Assignment: With pictures excluded, copy word for word the lines in the data below from the line containing "6. How does" through the line containing "K57Q is seen".

─── Available data

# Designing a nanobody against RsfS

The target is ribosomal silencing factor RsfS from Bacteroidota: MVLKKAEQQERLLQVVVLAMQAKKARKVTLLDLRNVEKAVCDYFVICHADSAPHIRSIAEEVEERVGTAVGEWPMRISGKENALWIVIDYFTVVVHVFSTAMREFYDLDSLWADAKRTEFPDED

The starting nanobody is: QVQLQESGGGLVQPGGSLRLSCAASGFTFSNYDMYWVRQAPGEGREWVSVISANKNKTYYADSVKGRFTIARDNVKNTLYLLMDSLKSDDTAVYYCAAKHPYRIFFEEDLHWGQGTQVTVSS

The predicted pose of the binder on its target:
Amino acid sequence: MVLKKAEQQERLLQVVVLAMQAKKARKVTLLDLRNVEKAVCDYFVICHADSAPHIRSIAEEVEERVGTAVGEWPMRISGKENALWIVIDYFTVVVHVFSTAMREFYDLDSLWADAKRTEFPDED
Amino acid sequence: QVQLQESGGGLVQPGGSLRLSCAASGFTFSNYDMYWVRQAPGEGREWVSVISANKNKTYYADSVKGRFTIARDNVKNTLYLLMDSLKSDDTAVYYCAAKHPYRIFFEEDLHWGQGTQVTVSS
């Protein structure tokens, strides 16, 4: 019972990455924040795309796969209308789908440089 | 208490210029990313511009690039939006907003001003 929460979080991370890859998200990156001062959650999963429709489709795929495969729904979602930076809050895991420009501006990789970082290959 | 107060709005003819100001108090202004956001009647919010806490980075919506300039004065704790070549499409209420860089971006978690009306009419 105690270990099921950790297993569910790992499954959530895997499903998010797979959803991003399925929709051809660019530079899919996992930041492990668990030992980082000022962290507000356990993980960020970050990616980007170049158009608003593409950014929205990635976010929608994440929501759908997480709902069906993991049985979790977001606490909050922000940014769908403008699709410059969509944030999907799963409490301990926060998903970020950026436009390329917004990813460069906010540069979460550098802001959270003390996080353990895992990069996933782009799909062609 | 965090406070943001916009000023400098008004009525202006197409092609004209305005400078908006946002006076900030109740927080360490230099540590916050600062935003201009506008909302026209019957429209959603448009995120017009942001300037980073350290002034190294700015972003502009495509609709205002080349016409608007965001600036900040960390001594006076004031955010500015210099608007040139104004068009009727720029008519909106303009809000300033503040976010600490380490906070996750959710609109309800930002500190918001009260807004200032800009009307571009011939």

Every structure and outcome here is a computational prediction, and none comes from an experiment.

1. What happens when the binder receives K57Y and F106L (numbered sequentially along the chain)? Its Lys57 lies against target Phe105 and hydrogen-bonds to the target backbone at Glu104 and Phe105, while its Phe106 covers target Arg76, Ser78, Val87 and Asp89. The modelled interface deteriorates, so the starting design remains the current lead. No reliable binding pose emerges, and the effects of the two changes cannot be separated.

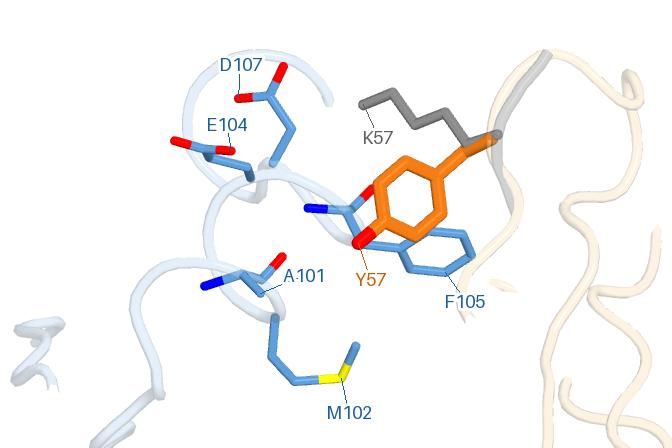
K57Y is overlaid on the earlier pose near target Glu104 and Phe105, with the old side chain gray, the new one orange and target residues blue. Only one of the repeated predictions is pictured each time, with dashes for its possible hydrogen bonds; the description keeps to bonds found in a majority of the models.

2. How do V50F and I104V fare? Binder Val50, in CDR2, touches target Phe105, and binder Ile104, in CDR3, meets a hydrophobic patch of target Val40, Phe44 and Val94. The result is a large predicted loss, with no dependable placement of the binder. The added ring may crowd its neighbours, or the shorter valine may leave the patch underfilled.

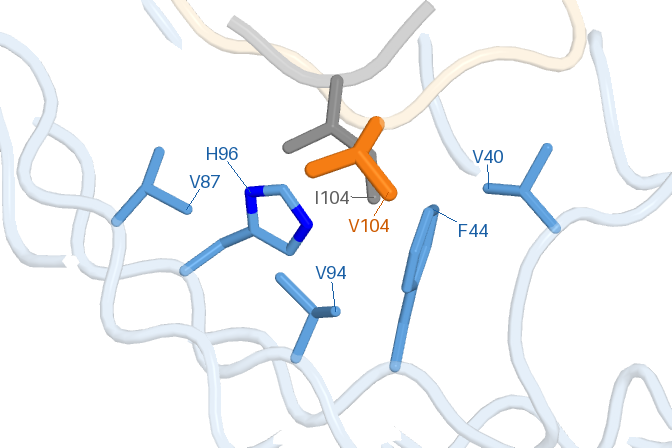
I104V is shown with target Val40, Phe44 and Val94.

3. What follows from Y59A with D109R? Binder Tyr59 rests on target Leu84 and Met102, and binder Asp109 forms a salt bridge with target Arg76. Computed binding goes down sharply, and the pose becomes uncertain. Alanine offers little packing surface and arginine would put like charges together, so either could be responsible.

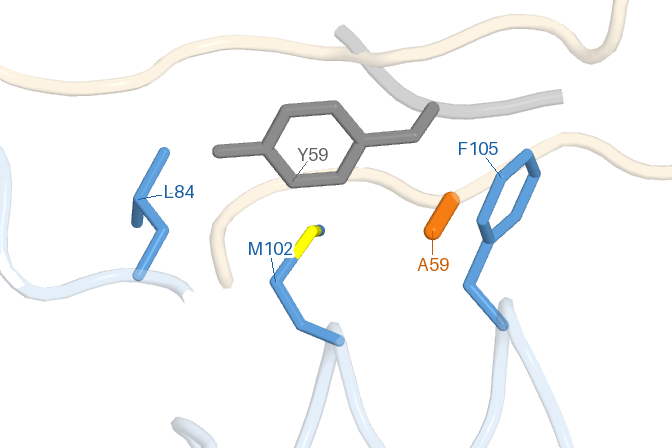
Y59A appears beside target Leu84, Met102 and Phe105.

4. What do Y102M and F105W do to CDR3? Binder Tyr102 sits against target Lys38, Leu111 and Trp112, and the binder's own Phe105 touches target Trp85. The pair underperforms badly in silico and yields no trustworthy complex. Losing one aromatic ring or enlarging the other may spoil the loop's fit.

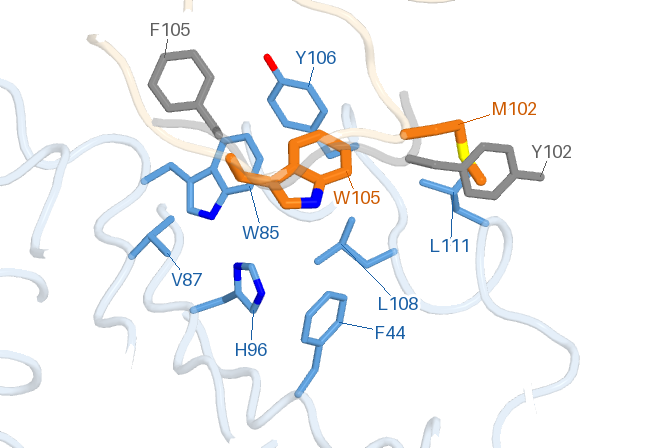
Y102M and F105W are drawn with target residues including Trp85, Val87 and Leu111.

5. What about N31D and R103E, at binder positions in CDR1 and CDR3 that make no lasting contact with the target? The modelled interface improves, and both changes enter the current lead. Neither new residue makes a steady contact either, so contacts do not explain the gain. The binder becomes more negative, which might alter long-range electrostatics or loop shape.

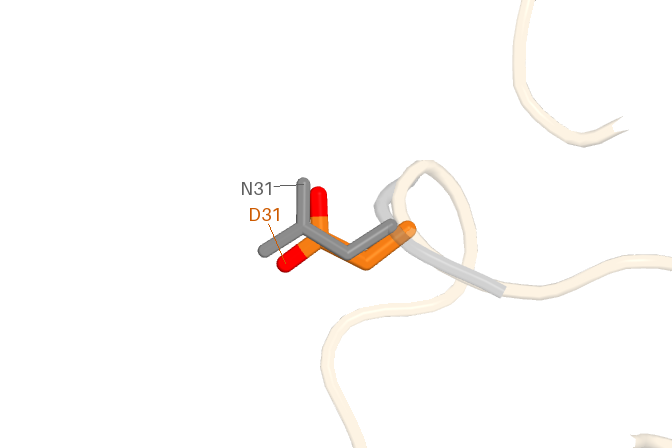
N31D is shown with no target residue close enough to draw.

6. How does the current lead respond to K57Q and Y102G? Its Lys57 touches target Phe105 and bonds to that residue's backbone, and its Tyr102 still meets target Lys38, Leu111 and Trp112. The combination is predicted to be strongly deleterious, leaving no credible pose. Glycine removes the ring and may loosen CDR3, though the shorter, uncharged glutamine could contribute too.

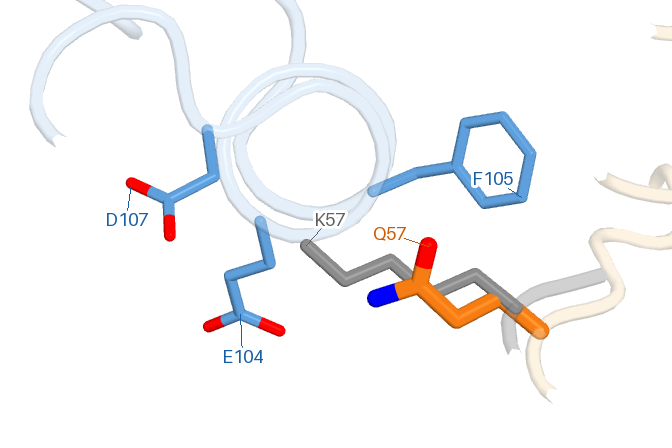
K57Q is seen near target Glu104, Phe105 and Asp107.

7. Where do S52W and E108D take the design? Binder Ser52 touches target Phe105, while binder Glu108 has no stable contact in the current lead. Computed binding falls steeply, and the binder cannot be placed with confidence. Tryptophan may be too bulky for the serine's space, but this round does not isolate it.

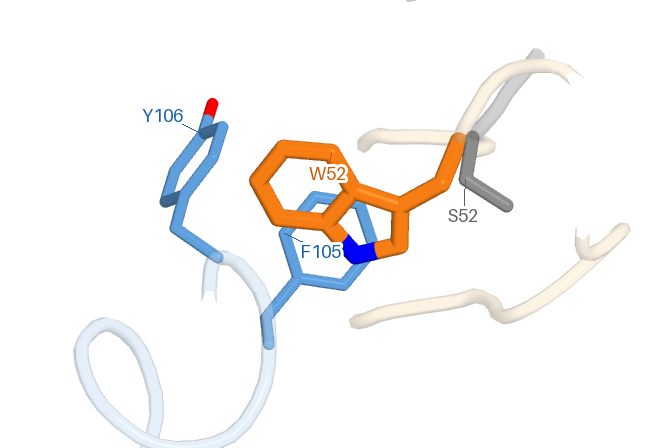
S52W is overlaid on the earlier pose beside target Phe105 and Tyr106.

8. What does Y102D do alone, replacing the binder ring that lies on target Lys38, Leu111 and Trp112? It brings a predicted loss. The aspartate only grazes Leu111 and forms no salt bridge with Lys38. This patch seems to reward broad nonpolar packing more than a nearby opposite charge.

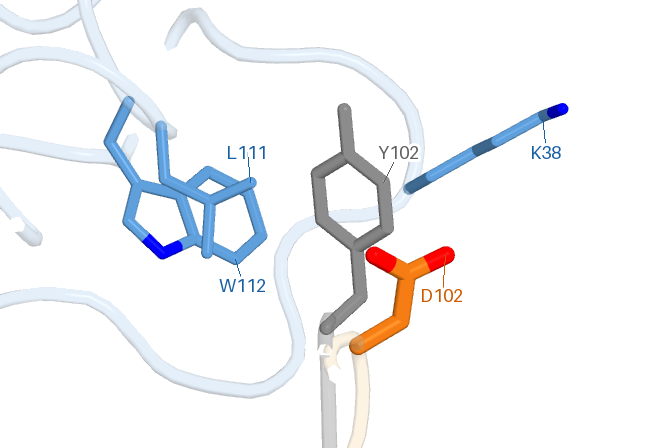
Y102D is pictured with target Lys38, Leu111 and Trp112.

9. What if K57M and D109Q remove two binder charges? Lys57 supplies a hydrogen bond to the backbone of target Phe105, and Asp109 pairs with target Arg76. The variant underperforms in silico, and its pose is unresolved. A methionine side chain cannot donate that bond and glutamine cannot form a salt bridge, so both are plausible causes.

──────

Solution to this problem:
6. How does the current lead respond to K57Q and Y102G? Its Lys57 touches target Phe105 and bonds to that residue's backbone, and its Tyr102 still meets target Lys38, Leu111 and Trp112. The combination is predicted to be strongly deleterious, leaving no credible pose. Glycine removes the ring and may loosen CDR3, though the shorter, uncharged glutamine could contribute too.

K57Q is seen near target Glu104, Phe105 and Asp107.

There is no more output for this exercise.